A will or trust contest is the legal process of challenging the asset distribution written into a will or trust.
A person who makes a will or trust (testator/settlor) can freely choose who they want to leave their assets to after they die. However, it is usually not until after the testator dies (now referred to as the decedent) that the family members learn about how their loved one has chosen to distribute his or her assets. When a decedent disinherits a relative, that relative may feel they have been treated unfairly and that they should be legally entitled to an inheritance. The relative may decide that they want to challenge the decedent’s will or trust.
Since a will or trust contest is complicated, most heirs will hire a California probate and estate attorney to review the documents and help them determine if they have a valid legal reason to file a challenge with the California probate court. A hearing will be set by the court to listen to testimony of witnesses and review medical records or other documents in support of the heir’s will/trust contest.

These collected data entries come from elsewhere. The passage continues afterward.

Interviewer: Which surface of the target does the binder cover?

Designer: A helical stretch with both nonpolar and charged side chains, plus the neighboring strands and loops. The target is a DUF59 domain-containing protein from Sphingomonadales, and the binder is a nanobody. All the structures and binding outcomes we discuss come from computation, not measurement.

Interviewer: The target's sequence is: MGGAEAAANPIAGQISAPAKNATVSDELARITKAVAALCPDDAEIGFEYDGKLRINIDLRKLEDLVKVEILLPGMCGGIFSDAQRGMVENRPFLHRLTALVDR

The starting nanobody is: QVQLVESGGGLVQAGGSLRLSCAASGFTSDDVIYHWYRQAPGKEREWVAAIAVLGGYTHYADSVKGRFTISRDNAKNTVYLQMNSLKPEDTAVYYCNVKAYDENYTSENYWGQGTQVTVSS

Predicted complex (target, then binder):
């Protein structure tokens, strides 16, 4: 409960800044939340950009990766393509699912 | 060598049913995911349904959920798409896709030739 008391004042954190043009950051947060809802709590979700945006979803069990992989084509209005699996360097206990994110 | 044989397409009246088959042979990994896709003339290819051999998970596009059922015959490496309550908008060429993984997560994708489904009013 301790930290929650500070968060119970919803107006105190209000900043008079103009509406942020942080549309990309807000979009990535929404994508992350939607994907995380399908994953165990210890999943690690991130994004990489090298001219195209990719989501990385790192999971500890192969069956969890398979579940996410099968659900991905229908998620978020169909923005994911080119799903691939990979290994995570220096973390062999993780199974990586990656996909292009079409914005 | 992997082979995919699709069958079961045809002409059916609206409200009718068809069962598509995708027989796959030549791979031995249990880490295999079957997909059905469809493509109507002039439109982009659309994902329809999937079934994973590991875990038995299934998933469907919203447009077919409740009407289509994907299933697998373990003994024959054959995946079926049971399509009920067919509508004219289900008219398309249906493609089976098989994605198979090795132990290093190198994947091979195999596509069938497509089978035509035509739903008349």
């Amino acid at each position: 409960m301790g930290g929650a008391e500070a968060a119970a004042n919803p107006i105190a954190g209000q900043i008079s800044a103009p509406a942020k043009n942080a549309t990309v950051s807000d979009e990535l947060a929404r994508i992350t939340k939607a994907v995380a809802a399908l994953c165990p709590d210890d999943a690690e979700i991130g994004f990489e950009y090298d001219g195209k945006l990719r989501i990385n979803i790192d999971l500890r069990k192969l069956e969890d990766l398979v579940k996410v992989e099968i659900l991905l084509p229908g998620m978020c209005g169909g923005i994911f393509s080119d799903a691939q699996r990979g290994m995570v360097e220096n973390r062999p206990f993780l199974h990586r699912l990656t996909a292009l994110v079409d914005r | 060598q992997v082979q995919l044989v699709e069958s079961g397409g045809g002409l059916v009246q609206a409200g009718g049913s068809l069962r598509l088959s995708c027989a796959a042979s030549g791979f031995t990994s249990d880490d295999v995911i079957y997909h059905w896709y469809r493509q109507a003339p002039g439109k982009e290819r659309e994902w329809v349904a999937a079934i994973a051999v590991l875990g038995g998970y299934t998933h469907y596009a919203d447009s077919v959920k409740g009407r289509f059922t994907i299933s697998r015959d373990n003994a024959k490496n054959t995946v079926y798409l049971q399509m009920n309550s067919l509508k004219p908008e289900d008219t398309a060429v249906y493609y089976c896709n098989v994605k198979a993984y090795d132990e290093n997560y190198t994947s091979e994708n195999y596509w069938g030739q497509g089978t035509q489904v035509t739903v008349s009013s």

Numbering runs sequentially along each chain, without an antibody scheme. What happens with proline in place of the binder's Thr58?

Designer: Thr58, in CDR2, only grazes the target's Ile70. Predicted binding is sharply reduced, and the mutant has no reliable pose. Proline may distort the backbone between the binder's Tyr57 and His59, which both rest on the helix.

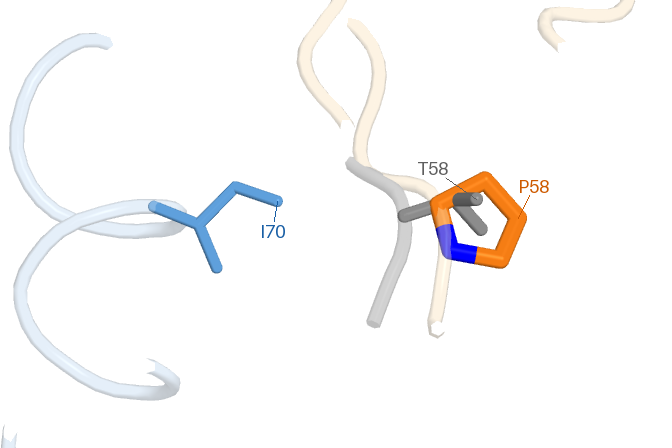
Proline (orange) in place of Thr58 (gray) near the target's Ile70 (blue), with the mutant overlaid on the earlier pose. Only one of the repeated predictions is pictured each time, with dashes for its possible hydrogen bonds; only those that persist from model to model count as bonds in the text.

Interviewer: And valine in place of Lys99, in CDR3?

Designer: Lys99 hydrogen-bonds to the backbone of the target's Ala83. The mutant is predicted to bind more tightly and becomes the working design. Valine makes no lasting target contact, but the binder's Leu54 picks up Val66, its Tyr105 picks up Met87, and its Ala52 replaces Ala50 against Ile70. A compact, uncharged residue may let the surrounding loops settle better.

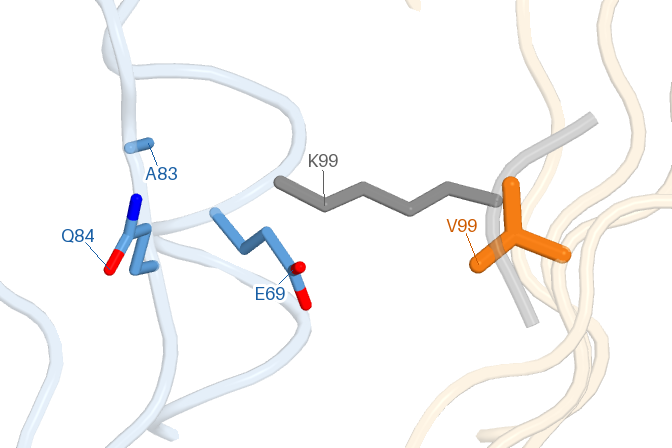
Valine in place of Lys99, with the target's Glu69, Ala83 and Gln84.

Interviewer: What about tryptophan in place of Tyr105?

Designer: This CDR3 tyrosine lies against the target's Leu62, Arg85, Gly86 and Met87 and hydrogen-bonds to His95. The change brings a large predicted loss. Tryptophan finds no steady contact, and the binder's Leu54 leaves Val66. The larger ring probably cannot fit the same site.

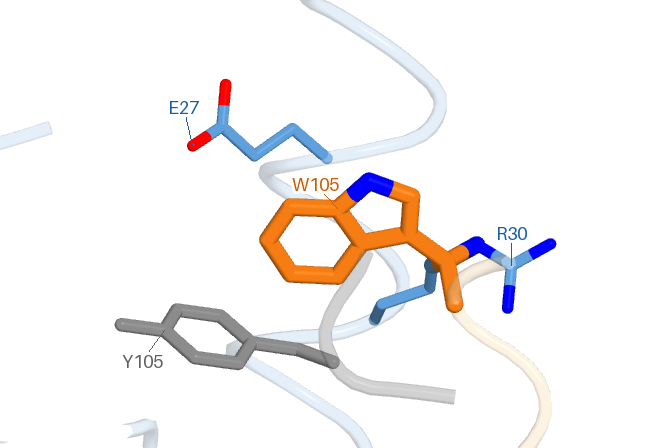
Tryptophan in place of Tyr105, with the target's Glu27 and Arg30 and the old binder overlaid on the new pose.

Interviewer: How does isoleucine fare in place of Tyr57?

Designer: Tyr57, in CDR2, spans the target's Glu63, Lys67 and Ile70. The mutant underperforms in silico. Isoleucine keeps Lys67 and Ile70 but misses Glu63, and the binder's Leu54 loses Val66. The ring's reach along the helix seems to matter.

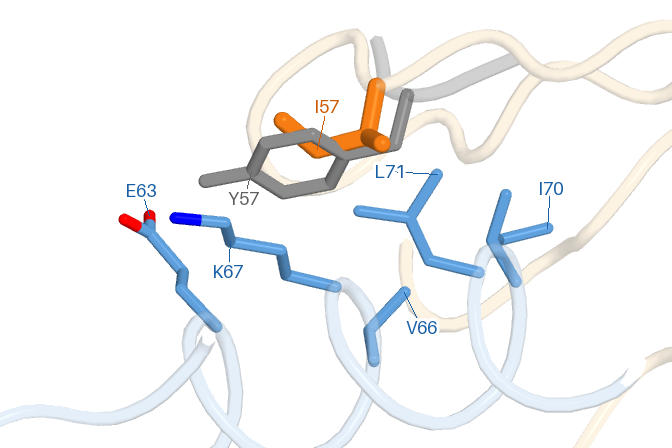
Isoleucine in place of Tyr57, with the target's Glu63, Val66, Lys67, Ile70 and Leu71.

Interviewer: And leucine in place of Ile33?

Grounds or Reasons to Challenge a Will or Trust
You cannot simply challenge a relative’s will or trust because you were left out. For example if your mother intentionally left you out of her will, it may be difficult for you to get the court to decide that you are entitled to inherit your mother’s estate. However, if you have clear and convincing evidence that one or more of the following circumstances occurred at the time your mother made her will, you may be able to get the court to agree and award you your rightful inheritance:
- The document is either not signed or is missing the proper formalities of a will or trust as required under California law. California law requires both the testator and the witnesses to all be in the same room at the same time, and the witnesses must also know that the document being signed is a will.

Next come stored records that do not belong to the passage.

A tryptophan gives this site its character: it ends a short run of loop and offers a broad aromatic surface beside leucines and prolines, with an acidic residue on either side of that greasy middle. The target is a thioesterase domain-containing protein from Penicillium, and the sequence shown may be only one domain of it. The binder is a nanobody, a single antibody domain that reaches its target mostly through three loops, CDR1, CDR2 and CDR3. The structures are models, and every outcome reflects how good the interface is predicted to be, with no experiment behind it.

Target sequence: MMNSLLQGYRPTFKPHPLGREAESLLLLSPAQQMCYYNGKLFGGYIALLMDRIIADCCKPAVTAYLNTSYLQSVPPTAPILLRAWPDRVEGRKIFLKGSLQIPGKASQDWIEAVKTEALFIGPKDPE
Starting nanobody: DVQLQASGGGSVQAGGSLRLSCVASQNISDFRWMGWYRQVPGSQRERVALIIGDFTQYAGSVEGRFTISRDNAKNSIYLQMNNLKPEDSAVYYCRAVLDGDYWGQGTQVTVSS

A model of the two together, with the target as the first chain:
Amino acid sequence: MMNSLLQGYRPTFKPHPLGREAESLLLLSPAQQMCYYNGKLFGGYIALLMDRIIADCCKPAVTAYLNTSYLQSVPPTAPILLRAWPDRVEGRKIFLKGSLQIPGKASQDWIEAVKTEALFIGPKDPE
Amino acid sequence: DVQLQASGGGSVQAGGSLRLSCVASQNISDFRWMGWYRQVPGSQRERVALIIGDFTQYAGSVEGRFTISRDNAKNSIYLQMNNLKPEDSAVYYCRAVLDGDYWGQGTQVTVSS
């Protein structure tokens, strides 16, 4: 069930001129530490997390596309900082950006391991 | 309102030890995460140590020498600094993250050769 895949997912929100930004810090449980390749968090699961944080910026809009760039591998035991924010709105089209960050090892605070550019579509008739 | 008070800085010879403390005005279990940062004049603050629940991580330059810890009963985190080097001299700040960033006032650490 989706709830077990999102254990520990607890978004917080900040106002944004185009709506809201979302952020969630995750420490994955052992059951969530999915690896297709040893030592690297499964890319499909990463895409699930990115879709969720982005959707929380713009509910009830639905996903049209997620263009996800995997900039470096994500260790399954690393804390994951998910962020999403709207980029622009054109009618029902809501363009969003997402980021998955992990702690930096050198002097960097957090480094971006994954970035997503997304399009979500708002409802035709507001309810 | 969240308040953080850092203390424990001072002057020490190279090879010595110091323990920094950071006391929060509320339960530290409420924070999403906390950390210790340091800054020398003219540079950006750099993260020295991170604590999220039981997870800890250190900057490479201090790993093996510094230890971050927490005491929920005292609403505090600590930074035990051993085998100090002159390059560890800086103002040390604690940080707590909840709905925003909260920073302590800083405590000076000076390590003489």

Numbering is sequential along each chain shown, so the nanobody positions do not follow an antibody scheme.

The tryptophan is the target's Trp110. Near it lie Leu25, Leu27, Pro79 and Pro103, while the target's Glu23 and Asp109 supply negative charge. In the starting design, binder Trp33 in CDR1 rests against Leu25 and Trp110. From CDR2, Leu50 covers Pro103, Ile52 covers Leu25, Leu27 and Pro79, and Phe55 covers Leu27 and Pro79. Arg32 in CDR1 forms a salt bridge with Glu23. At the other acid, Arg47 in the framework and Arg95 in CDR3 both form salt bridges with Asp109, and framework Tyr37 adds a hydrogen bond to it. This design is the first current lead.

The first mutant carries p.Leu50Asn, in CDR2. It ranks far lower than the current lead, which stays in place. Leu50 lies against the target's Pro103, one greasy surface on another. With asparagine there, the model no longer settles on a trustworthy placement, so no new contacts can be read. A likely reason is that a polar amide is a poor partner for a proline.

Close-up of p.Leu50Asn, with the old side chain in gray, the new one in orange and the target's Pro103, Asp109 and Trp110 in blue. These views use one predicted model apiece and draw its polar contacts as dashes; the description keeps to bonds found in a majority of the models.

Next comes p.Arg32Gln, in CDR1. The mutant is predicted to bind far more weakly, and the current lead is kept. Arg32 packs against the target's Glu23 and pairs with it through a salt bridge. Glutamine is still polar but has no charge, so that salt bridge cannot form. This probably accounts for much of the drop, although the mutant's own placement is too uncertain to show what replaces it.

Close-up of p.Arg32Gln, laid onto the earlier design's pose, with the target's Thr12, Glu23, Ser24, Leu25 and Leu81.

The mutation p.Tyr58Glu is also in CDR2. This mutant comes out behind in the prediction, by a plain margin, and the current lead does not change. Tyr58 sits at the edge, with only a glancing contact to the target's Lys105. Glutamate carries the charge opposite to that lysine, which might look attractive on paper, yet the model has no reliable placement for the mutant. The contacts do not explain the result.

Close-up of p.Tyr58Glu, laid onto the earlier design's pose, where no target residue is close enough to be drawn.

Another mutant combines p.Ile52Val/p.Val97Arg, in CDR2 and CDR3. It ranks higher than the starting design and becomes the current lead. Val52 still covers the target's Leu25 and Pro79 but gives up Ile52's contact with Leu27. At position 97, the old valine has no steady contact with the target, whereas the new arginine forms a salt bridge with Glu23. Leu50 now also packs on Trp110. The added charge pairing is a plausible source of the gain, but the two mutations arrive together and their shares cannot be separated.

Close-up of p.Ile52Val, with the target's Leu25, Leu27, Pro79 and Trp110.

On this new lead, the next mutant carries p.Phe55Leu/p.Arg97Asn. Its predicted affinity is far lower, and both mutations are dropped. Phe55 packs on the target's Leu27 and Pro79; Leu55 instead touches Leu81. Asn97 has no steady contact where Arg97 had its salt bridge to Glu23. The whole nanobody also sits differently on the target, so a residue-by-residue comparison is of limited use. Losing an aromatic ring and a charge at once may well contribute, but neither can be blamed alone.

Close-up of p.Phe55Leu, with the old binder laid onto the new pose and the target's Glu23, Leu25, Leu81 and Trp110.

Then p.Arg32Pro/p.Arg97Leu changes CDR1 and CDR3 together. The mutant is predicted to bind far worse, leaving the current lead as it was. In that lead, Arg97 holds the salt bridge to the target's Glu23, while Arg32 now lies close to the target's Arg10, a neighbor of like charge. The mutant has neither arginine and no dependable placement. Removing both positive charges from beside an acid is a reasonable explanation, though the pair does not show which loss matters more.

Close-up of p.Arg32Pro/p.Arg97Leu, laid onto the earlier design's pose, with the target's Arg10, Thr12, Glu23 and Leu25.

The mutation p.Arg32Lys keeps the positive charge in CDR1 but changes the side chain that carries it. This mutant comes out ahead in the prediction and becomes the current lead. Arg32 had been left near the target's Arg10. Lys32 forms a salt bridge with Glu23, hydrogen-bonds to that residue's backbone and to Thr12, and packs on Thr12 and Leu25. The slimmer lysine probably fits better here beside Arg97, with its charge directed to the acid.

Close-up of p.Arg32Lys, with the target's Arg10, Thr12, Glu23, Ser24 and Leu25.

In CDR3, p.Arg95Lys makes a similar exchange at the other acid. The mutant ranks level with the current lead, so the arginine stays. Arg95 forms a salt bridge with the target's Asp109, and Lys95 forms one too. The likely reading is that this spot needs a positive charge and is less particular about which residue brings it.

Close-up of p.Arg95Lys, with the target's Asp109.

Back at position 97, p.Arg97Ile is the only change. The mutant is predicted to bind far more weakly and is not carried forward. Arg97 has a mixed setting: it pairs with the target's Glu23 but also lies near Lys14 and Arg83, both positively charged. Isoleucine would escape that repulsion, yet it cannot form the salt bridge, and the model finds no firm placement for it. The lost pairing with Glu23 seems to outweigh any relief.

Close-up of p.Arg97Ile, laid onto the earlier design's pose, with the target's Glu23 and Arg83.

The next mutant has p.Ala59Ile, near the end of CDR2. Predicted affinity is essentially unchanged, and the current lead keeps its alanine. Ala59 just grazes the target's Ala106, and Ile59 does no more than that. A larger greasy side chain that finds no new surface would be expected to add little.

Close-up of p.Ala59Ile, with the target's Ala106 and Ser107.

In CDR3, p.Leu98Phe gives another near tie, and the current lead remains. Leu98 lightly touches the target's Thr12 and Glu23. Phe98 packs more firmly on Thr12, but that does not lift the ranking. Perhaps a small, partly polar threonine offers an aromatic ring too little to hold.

- The testator or trustor who signed the will or trust may have not been mentally competent at the time the trust was signed.
- There was fraud. Someone may have lied to the testator knowing the testator would decide to disinherit a particular relative due to the lie.
- The testator was misled or tricked into signing the will because they thought it was another type of document or did not know or understand what they were signing.
- There was pressure by a family member or caretaker of the testator, who may have influenced the testator to sign the document because they may benefit. This is frequently referred to undue influence. It is not necessary for the testator to have been completely senile or delusional. A court will throw out a will if the judge believes the testator was in a weakened state and was taken advantage of.
Most cases are not won or lost on the capacity of the testator. The contest is usually about undue influence. In these cases the testator may still have enough mental capacity to understand what is going on, but because of age, weakness, or fear, feel that he/she must do as directed by a third person. Examples of this may be caretakers who threaten to leave or threaten physical harm. Also children who threaten to cut off relationships with, or constantly denigrate other family members and apply pressure to have the estate left to them.
If you want to contest a will or trust
Will and trust contests can be very difficult for the challenger. Old family arguments sometimes make these cases the most bitter and hard fought of all. The best person to discuss your concerns about whether you have a valid will or trust contest claim against your relative’s estate is a California probate attorney who is familiar with the legal procedure regarding wills and trusts. The attorney can analyze your claim, prepare and file the necessary court documents, and get your case ready for trial. Please feel free to call our office at 858-792-5988 for a consultation.
Helpful Will & Trust Contest Articles
Case Example
In one case I won several years ago, a couple, Karen and George, had been living together for 10 years. During that time George kicked out Karen’s sons when they were ages 15 and 18. After throwing out the boys George forbade Karen to even have contact with her own children. Karen was so intimidated by George that not only did she obey, she kept hidden the only picture she had of her first grandchild.
Karen and George had purchased a home together and taken out mortgage life insurance. They named each other beneficiaries of their insurance policies, but George insisted that Karen name George’s mother the alternate beneficiary of her life insurance policy. Eventually George murdered Karen and committed suicide.
After being turned down by several other attorneys, Karen’s sons came to me, to get them their mother’s life insurance. I had a few witnesses as to George hitting Karen on two occasions, but the two most important witnesses were dead. There were no police reports, medical records, or other physical evidence of abuse. Using the available witnesses and expert testimony from a psychologist about battered woman’s syndrome, I was able to convince the judge, by clear and convincing evidence, that George coerced Karen into naming someone she did not want as the beneficiary of her life insurance. The judge ordered the life insurance money be paid to Karen’s sons.
I am very proud of the fact that I have succeeded in overturning coerced wills and trusts several times. These are always difficult cases.